Posted on 10th November 2020

Group of 8 smiling people

The Australian Dental Health Foundation (ADHF) has been awarded the 2020 Impact100 Fremantle grant, with a community investment of $100,000 going towards St Pat’s Community Support Centre’s Oral Health Clinic.

This game-changing grant will enhance the facilities and staffing at St Pat’s Oral Health Clinic, which provides free dental care to people experiencing homelessness and disadvantage in the south-west metropolitan region.

It was the second year running that the ADHF had been a finalist in Impact100 Fremantle, an annual grant program run by the Fremantle Foundation in which 100 donors each contribute $1,000 towards a local charity or community group.

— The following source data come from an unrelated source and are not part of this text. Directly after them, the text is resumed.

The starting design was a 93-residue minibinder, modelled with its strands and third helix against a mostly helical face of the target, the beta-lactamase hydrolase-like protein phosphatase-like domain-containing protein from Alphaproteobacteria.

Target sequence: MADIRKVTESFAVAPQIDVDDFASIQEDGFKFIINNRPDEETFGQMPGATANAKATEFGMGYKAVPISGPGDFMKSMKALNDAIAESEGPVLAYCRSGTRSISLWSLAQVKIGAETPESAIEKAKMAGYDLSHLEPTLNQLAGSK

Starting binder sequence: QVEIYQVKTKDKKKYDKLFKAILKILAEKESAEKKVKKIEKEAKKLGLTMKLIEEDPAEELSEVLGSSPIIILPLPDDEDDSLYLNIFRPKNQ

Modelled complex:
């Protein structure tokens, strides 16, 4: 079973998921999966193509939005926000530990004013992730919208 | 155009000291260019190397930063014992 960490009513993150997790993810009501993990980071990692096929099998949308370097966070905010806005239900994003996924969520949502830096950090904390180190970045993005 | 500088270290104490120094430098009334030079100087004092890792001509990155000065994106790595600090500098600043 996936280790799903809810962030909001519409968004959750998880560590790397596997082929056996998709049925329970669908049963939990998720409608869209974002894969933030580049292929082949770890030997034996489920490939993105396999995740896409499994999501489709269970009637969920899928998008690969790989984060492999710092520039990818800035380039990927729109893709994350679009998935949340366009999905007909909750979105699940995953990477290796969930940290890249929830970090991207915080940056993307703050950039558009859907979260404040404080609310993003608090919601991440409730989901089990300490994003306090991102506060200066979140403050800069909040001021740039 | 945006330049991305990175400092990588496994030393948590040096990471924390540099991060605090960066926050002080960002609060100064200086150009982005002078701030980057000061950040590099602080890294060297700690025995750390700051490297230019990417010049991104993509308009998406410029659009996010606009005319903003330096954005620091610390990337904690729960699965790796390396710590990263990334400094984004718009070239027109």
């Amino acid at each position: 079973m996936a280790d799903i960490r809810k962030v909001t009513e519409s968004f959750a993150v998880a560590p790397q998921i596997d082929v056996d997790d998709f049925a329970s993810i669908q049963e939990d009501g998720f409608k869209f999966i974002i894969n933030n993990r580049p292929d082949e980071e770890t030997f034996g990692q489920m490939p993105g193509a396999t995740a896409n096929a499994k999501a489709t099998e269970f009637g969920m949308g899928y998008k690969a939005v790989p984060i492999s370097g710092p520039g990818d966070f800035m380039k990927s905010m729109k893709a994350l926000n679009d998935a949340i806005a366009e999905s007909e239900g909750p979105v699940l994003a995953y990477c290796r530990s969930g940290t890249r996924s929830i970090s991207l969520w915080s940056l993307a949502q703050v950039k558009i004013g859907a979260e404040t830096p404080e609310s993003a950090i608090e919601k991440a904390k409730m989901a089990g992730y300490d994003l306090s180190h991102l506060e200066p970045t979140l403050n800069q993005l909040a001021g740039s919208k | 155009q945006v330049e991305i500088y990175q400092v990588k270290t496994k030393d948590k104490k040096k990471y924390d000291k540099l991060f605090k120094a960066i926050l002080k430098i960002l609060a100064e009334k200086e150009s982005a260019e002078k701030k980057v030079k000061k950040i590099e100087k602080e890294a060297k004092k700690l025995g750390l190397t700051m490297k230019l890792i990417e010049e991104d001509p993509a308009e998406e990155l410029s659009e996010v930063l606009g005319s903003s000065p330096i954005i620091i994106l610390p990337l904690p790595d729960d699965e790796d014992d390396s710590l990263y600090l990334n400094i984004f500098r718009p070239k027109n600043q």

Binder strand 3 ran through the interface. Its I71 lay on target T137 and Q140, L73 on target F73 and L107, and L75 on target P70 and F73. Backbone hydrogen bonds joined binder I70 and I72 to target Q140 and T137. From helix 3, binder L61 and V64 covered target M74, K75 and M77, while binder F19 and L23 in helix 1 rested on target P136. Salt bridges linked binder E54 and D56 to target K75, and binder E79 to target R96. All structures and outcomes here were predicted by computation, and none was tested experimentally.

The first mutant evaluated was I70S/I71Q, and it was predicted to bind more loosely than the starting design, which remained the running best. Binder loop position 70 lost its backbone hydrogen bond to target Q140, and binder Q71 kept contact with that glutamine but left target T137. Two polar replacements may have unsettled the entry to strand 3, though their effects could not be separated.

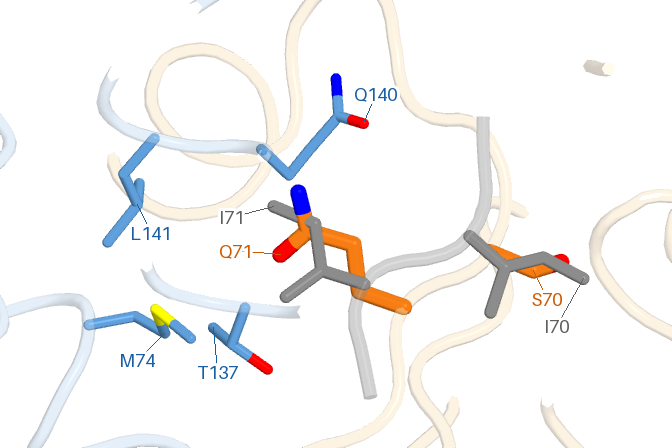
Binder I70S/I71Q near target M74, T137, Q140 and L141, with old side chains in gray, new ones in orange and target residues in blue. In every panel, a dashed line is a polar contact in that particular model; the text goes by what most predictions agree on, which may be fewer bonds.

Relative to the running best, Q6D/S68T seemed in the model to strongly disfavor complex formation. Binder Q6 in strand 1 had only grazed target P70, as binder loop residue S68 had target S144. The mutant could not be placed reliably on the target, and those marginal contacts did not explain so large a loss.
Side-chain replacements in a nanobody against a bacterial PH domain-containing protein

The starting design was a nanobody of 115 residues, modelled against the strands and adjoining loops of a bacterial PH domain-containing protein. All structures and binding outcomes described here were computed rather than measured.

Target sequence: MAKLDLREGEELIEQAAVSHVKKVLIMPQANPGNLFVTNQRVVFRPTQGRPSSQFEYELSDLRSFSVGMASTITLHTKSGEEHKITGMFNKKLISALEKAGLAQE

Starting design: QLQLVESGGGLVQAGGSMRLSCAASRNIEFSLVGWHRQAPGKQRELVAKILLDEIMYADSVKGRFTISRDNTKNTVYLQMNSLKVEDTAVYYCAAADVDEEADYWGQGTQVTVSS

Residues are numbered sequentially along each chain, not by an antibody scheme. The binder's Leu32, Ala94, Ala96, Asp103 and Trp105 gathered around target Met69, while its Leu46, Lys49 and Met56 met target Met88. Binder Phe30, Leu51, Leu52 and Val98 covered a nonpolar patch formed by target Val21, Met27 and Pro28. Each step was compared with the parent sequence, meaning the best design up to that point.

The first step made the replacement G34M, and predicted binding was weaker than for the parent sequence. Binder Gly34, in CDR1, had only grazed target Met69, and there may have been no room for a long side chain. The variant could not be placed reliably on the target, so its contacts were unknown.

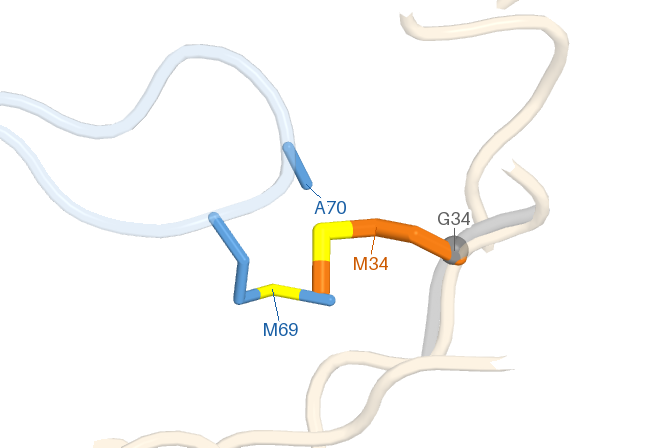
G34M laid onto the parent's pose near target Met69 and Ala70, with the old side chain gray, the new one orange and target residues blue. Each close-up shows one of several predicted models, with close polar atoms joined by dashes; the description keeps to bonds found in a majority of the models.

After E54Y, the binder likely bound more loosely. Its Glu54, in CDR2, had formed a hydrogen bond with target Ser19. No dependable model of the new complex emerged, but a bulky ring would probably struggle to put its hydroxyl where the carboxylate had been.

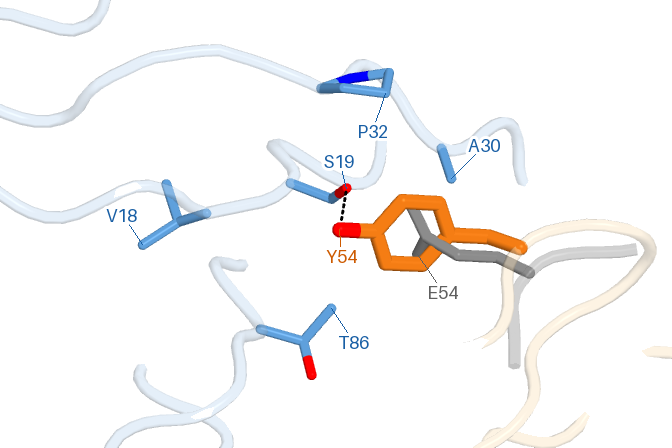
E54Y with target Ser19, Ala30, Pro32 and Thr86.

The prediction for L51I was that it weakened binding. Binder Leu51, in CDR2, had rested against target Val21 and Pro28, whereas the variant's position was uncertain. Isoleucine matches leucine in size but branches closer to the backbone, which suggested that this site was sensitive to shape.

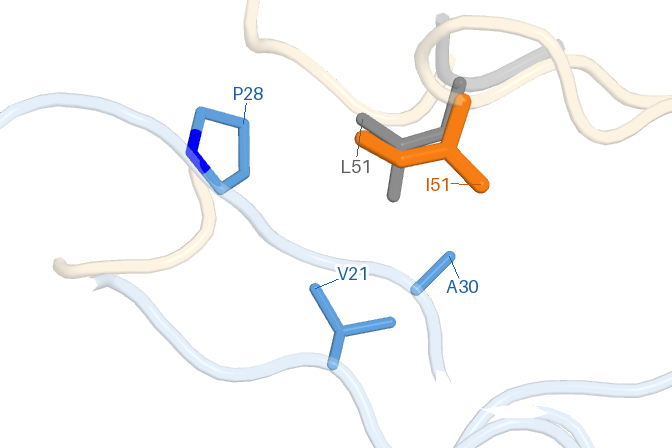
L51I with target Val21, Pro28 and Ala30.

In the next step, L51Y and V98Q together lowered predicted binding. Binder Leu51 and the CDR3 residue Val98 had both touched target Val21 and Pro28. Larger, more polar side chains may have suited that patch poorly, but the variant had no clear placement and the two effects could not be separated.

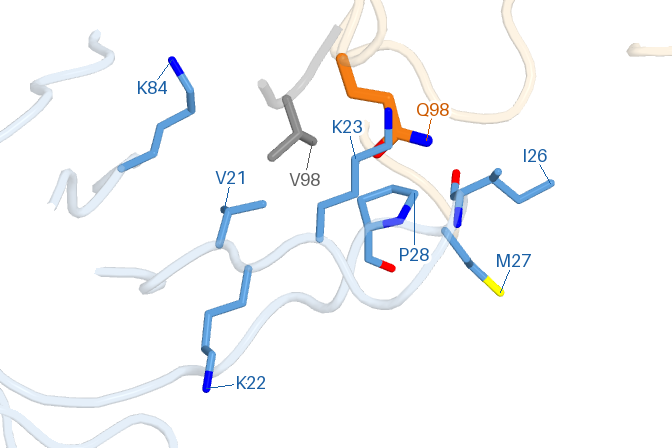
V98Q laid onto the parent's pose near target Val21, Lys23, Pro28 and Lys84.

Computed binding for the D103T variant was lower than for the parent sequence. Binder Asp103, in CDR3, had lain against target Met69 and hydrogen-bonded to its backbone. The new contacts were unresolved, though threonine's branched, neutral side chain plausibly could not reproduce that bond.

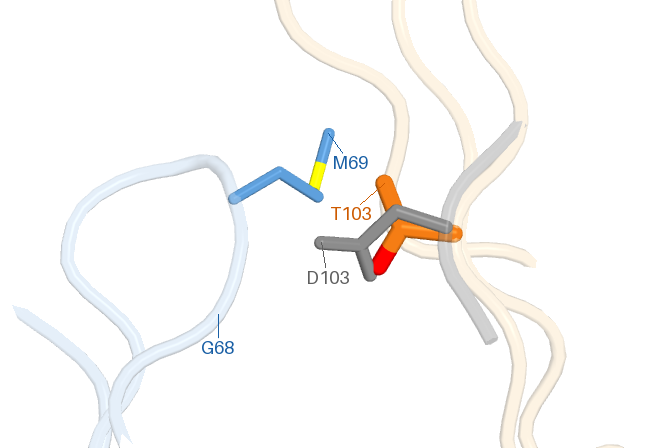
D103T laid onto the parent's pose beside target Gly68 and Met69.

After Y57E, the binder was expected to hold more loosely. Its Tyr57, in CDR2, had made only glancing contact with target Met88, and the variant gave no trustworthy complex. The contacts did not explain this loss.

Dr Russell Gordon, ADHF WA Committee Chair, presented the final pitch to donors at the Fremantle Foundation on Thursday 5 November.

“The Impact 100 event on Thursday was the culmination of a four-step process over eight months: proposal, submission, site visit and final pitch – to be voted on the night by the 100 donors,” Dr Gordon explains.

“It was a challenge for us being clinicians rather than fundraisers, but the ADHF committee are a talented team and worked together effectively with St Pat’s to get a result we only dreamed of.

“The funds will allow us to treat so many more people, relieve more suffering and give back smiles.”

Since its launch in 2016, St Pat’s Oral Health Clinic has provided extractions, restorations and scale and cleans to hundreds of patients, completely free of charge, at St Pat’s Day Centre in Fremantle.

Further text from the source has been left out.